** ENTRIES SUPPLIED follows **
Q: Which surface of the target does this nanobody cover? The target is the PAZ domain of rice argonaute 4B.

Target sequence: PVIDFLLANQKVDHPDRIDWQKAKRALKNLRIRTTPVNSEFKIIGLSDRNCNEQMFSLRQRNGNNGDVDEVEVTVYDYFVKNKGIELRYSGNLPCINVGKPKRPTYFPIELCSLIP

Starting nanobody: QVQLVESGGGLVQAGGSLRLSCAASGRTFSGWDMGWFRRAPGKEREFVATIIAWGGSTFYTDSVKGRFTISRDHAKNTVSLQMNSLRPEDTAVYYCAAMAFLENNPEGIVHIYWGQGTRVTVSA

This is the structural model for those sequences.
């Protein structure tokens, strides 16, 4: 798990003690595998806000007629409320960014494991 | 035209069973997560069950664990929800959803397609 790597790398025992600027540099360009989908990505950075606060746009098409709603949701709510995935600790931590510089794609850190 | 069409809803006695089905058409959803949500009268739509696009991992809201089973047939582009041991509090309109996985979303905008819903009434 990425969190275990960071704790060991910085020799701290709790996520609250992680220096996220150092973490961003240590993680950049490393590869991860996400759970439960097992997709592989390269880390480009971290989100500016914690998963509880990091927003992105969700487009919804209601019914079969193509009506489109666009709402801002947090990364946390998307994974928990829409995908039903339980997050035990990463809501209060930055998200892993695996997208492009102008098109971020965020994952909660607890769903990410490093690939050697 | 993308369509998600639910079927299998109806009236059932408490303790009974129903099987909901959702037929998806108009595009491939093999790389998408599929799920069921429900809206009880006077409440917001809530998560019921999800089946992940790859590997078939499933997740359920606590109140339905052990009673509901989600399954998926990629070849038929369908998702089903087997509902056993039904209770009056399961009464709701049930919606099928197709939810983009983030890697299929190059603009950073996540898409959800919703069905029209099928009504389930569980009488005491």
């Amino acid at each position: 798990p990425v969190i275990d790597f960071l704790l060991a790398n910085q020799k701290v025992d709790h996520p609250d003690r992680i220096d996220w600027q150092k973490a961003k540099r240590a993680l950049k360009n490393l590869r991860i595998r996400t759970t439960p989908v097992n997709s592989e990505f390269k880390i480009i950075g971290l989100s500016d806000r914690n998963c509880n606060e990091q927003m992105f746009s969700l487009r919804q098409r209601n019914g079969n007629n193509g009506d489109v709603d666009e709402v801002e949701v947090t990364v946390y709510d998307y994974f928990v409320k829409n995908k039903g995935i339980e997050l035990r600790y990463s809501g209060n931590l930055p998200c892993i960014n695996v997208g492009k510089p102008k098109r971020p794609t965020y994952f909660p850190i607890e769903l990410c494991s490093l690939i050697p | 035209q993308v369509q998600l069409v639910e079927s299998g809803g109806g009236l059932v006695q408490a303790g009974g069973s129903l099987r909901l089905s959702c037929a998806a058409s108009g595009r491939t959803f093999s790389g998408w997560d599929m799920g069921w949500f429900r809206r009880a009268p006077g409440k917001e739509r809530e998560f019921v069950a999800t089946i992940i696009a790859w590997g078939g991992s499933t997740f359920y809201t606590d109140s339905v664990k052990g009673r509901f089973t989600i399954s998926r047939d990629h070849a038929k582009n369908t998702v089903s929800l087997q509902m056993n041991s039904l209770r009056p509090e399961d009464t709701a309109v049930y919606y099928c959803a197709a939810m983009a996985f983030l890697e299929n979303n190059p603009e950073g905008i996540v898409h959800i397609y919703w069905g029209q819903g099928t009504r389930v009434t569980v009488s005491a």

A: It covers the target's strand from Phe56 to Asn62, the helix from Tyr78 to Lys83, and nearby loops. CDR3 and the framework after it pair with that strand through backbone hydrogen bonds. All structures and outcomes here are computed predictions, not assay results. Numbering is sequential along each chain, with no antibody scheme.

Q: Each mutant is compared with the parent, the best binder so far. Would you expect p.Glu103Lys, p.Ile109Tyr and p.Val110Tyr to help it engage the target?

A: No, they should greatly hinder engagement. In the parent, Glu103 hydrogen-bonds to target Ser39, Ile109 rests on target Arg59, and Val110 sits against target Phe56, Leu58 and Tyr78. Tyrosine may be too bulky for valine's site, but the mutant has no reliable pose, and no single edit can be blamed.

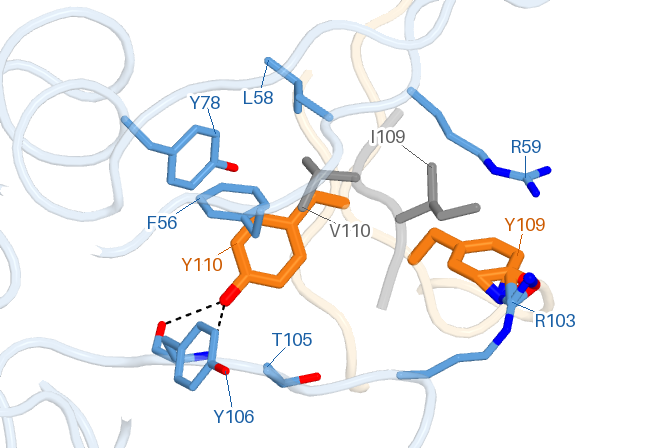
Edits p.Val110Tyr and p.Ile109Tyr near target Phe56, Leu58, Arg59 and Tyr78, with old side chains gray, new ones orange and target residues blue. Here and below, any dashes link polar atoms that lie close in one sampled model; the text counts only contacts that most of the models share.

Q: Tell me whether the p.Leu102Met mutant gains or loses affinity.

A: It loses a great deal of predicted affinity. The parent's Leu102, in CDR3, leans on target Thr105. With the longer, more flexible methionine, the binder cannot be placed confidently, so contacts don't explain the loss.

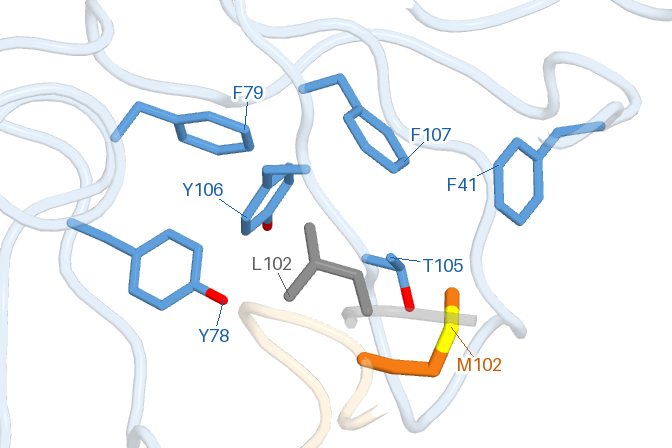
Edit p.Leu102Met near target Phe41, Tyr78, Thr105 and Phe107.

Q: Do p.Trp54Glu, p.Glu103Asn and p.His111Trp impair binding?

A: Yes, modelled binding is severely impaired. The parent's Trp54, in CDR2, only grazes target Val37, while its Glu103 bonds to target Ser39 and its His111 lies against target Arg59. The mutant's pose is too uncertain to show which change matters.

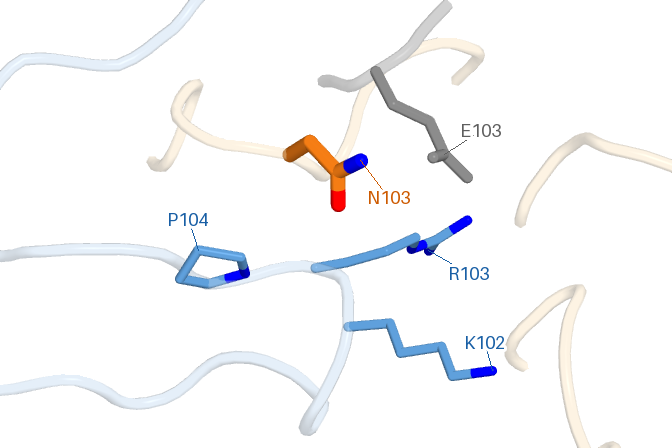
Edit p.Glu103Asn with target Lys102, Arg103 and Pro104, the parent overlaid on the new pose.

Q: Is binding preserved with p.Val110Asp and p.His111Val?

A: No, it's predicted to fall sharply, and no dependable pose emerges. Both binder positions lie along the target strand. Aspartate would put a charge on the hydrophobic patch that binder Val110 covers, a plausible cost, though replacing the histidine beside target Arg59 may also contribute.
** End of ENTRIES SUPPLIED **
**YOUR OBJECTIVE**
Starting at the line that has "A: It covers" in the records above, restate word for word every line until the one that has "Q: Each mutant", and include that one as well.

**THE COMPLETED TASK**
A: It covers the target's strand from Phe56 to Asn62, the helix from Tyr78 to Lys83, and nearby loops. CDR3 and the framework after it pair with that strand through backbone hydrogen bonds. All structures and outcomes here are computed predictions, not assay results. Numbering is sequential along each chain, with no antibody scheme.

Q: Each mutant is compared with the parent, the best binder so far. Would you expect p.Glu103Lys, p.Ile109Tyr and p.Val110Tyr to help it engage the target?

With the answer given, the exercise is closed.